= Cholera epidemic in Lexington, Kentucky =

1833 cholera outbreak in the United States

Cholera epidemic in Lexington, Kentucky was a major cholera epidemic in 1833. An estimated 502 out of 7,000 people died as a result of this epidemic and resulted in major changes in the city. Cholera is "an acute, diarrheal illness caused by infection of the intestine with the toxigenic bacterium Vibrio cholerae serogroup O1 or O139".

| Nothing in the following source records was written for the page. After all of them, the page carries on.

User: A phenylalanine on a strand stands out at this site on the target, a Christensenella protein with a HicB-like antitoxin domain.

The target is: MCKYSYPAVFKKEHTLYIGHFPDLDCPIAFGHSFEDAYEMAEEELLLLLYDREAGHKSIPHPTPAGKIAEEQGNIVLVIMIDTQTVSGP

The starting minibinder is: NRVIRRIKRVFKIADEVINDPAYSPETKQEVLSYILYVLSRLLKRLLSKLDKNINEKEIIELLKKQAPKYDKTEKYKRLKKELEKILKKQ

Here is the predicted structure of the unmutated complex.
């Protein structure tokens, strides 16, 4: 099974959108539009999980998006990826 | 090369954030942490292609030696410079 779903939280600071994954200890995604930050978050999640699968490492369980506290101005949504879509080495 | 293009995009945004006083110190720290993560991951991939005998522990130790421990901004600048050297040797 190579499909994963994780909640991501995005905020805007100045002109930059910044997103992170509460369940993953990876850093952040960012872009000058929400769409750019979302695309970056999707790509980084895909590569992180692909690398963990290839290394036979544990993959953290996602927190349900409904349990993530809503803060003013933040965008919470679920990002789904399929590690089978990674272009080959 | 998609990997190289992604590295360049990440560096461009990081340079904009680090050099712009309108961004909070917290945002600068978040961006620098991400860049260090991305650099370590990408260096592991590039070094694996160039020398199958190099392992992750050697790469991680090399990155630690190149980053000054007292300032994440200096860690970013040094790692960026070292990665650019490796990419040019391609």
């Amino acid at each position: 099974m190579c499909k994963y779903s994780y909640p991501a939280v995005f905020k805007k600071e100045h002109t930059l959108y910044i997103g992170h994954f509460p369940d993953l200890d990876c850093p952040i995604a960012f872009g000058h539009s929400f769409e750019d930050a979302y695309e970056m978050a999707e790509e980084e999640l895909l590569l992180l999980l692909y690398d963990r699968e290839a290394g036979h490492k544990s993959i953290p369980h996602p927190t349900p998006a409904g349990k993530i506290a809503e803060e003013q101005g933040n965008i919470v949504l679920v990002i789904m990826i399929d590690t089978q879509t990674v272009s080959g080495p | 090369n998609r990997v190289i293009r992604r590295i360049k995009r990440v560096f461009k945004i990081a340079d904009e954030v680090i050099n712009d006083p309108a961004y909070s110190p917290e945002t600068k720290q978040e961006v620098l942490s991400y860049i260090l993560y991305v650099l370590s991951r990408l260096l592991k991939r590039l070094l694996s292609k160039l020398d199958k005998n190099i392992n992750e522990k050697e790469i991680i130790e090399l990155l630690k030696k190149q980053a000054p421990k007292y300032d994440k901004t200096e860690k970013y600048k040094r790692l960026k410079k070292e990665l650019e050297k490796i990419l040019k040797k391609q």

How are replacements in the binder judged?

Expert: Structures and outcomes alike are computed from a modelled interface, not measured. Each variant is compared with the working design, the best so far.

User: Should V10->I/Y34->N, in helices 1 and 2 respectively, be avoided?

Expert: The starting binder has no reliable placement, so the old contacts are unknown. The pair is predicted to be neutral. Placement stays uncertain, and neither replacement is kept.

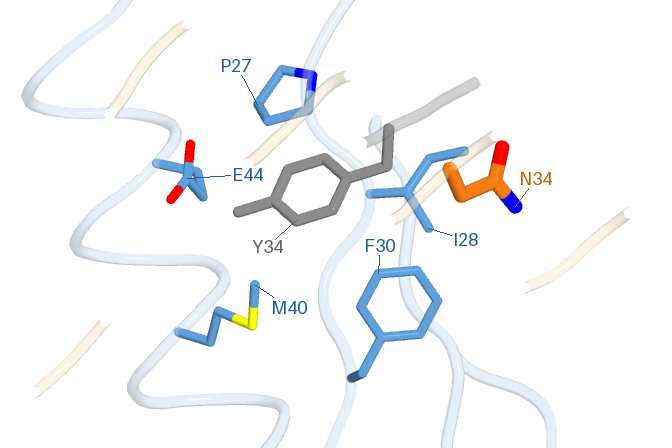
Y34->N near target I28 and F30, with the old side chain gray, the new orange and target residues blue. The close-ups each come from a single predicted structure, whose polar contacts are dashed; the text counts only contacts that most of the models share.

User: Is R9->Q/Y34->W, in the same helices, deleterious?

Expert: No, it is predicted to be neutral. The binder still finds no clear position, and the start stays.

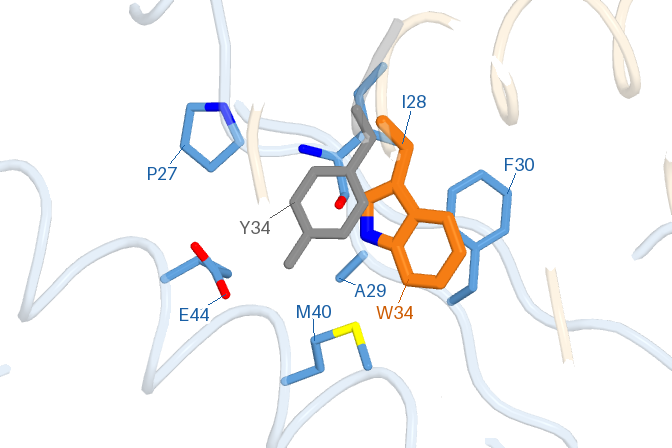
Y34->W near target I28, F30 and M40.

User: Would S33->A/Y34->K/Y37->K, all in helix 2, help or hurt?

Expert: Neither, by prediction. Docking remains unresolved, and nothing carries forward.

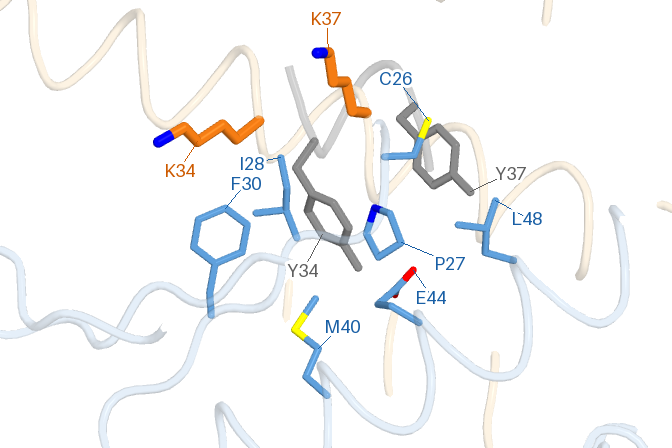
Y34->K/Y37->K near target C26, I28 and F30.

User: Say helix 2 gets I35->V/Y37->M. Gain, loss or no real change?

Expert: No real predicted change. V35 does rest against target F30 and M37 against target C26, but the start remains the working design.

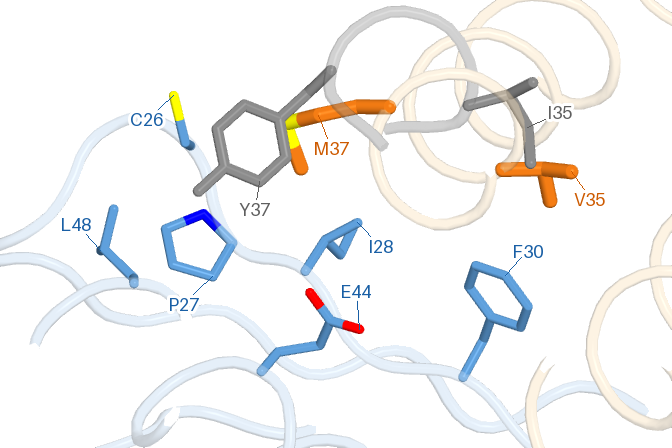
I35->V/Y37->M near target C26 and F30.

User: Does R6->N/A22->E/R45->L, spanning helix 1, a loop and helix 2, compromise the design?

At the time, the city's economy revolved around the production of tobacco and hemp. Lexington's trade ships transported these agricultural products through the Ohio River, the Mississippi River, and the Atlantic Ocean. Cholera is thought to have made its way to the city through its trade system.

== Lexington, Kentucky ==
In 1833, Lexington, Kentucky was a city that had approximately 7,000 people living in it. There were farmers who owned slaves who worked as domestic servants and artisans. The major crops that Lexington produced were tobacco and hemp. These crops were distributed across the United States and the globe by ships. Lexington used the Ohio River ports to get their trade ships from Lexington to the Mississippi River and then eventually the Atlantic Ocean where their goods could be transported to Europe. This trade system is hypothesized to be the main reason that the cholera epidemic made its way to the United States and to different states such as Ohio and Kentucky. This illness has sub-Asian roots and due to the trading system throughout the globe, the illness made its way to the United States and eventually to Lexington, Kentucky.

== Causes ==
Cholera is "caused by drinking water or eating food contaminated with the cholera bacterium. In an epidemic, the source of the contamination is usually the feces of an infected person that contaminates water and/or food. The disease can spread rapidly in areas with inadequate treatment of sewage and drinking water". This is an extremely important factor of how the cholera epidemic was able to spread throughout the city of Lexington. There were 7,000 people living in this city and clean water was not a main priority in the 19th century. There were usually wells that farmers and slaves got their water from. These wells were shared by many which made the cholera epidemic nearly impossible to prevent.